§ SOURCE INFORMATION:
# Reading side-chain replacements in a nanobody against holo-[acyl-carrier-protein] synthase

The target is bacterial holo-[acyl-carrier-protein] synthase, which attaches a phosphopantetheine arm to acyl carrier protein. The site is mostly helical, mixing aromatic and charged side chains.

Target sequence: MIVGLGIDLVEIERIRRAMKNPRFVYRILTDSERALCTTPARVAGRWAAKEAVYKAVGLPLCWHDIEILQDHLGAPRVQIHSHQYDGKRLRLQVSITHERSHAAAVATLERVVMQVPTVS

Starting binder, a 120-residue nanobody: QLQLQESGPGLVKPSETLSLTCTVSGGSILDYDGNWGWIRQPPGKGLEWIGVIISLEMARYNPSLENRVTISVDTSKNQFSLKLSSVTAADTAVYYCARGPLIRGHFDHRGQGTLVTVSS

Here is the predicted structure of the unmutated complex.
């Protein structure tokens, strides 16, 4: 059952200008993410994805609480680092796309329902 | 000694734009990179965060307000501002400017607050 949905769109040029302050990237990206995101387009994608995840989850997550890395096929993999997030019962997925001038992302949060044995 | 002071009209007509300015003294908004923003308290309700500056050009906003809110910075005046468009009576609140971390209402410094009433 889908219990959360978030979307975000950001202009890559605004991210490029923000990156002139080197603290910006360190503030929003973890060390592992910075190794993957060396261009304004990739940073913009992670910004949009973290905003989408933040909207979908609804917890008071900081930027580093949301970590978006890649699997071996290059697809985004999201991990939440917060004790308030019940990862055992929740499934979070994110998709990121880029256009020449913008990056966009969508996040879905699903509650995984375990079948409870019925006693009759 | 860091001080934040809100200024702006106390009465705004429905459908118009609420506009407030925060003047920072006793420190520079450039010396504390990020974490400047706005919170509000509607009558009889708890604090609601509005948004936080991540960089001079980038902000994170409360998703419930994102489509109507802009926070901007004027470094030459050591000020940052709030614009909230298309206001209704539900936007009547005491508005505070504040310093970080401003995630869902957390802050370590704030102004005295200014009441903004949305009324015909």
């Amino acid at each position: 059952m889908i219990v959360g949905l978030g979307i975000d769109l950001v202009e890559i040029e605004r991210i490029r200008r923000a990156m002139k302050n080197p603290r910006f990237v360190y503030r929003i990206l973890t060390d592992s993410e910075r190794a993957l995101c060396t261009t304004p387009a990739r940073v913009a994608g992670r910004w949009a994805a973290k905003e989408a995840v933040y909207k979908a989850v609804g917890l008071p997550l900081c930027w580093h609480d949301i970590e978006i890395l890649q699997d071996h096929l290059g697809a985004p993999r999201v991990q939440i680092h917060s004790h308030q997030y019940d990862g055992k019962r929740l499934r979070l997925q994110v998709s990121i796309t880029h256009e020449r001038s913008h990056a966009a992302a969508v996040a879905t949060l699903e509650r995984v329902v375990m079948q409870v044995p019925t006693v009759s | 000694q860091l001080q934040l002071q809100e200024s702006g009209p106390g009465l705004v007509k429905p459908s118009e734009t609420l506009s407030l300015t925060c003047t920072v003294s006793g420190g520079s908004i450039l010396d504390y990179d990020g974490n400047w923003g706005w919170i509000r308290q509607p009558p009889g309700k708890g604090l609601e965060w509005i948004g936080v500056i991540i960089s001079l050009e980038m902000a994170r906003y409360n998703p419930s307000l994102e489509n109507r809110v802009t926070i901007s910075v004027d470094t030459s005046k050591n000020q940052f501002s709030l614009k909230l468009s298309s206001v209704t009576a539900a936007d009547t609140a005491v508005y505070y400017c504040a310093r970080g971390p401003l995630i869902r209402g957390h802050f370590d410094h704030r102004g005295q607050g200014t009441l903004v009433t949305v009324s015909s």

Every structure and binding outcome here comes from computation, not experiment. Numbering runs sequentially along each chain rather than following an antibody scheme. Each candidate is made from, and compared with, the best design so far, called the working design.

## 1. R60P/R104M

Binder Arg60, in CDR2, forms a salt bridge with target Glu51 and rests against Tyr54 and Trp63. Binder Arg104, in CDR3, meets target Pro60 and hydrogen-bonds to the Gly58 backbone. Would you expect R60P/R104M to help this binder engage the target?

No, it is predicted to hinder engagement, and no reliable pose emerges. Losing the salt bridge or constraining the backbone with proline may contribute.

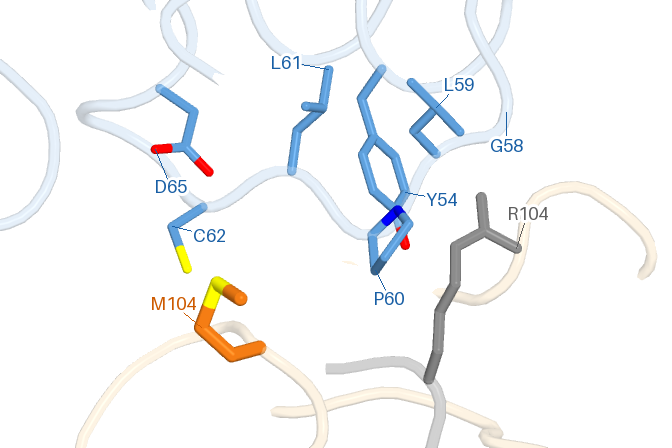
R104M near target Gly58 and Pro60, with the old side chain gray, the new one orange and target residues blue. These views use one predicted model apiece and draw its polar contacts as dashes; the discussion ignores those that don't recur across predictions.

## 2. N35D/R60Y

§ WHAT THE TASK ASKS: Please repeat all of the entries above word for word, but drop any pictures.

§ OUTPUT FOR THIS TASK:
# Reading side-chain replacements in a nanobody against holo-[acyl-carrier-protein] synthase

The target is bacterial holo-[acyl-carrier-protein] synthase, which attaches a phosphopantetheine arm to acyl carrier protein. The site is mostly helical, mixing aromatic and charged side chains.

Target sequence: MIVGLGIDLVEIERIRRAMKNPRFVYRILTDSERALCTTPARVAGRWAAKEAVYKAVGLPLCWHDIEILQDHLGAPRVQIHSHQYDGKRLRLQVSITHERSHAAAVATLERVVMQVPTVS

Starting binder, a 120-residue nanobody: QLQLQESGPGLVKPSETLSLTCTVSGGSILDYDGNWGWIRQPPGKGLEWIGVIISLEMARYNPSLENRVTISVDTSKNQFSLKLSSVTAADTAVYYCARGPLIRGHFDHRGQGTLVTVSS

Here is the predicted structure of the unmutated complex.
């Protein structure tokens, strides 16, 4: 059952200008993410994805609480680092796309329902 | 000694734009990179965060307000501002400017607050 949905769109040029302050990237990206995101387009994608995840989850997550890395096929993999997030019962997925001038992302949060044995 | 002071009209007509300015003294908004923003308290309700500056050009906003809110910075005046468009009576609140971390209402410094009433 889908219990959360978030979307975000950001202009890559605004991210490029923000990156002139080197603290910006360190503030929003973890060390592992910075190794993957060396261009304004990739940073913009992670910004949009973290905003989408933040909207979908609804917890008071900081930027580093949301970590978006890649699997071996290059697809985004999201991990939440917060004790308030019940990862055992929740499934979070994110998709990121880029256009020449913008990056966009969508996040879905699903509650995984375990079948409870019925006693009759 | 860091001080934040809100200024702006106390009465705004429905459908118009609420506009407030925060003047920072006793420190520079450039010396504390990020974490400047706005919170509000509607009558009889708890604090609601509005948004936080991540960089001079980038902000994170409360998703419930994102489509109507802009926070901007004027470094030459050591000020940052709030614009909230298309206001209704539900936007009547005491508005505070504040310093970080401003995630869902957390802050370590704030102004005295200014009441903004949305009324015909």
């Amino acid at each position: 059952m889908i219990v959360g949905l978030g979307i975000d769109l950001v202009e890559i040029e605004r991210i490029r200008r923000a990156m002139k302050n080197p603290r910006f990237v360190y503030r929003i990206l973890t060390d592992s993410e910075r190794a993957l995101c060396t261009t304004p387009a990739r940073v913009a994608g992670r910004w949009a994805a973290k905003e989408a995840v933040y909207k979908a989850v609804g917890l008071p997550l900081c930027w580093h609480d949301i970590e978006i890395l890649q699997d071996h096929l290059g697809a985004p993999r999201v991990q939440i680092h917060s004790h308030q997030y019940d990862g055992k019962r929740l499934r979070l997925q994110v998709s990121i796309t880029h256009e020449r001038s913008h990056a966009a992302a969508v996040a879905t949060l699903e509650r995984v329902v375990m079948q409870v044995p019925t006693v009759s | 000694q860091l001080q934040l002071q809100e200024s702006g009209p106390g009465l705004v007509k429905p459908s118009e734009t609420l506009s407030l300015t925060c003047t920072v003294s006793g420190g520079s908004i450039l010396d504390y990179d990020g974490n400047w923003g706005w919170i509000r308290q509607p009558p009889g309700k708890g604090l609601e965060w509005i948004g936080v500056i991540i960089s001079l050009e980038m902000a994170r906003y409360n998703p419930s307000l994102e489509n109507r809110v802009t926070i901007s910075v004027d470094t030459s005046k050591n000020q940052f501002s709030l614009k909230l468009s298309s206001v209704t009576a539900a936007d009547t609140a005491v508005y505070y400017c504040a310093r970080g971390p401003l995630i869902r209402g957390h802050f370590d410094h704030r102004g005295q607050g200014t009441l903004v009433t949305v009324s015909s």

Every structure and binding outcome here comes from computation, not experiment. Numbering runs sequentially along each chain rather than following an antibody scheme. Each candidate is made from, and compared with, the best design so far, called the working design.

## 1. R60P/R104M

Binder Arg60, in CDR2, forms a salt bridge with target Glu51 and rests against Tyr54 and Trp63. Binder Arg104, in CDR3, meets target Pro60 and hydrogen-bonds to the Gly58 backbone. Would you expect R60P/R104M to help this binder engage the target?

No, it is predicted to hinder engagement, and no reliable pose emerges. Losing the salt bridge or constraining the backbone with proline may contribute.

R104M near target Gly58 and Pro60, with the old side chain gray, the new one orange and target residues blue. These views use one predicted model apiece and draw its polar contacts as dashes; the discussion ignores those that don't recur across predictions.

## 2. N35D/R60Y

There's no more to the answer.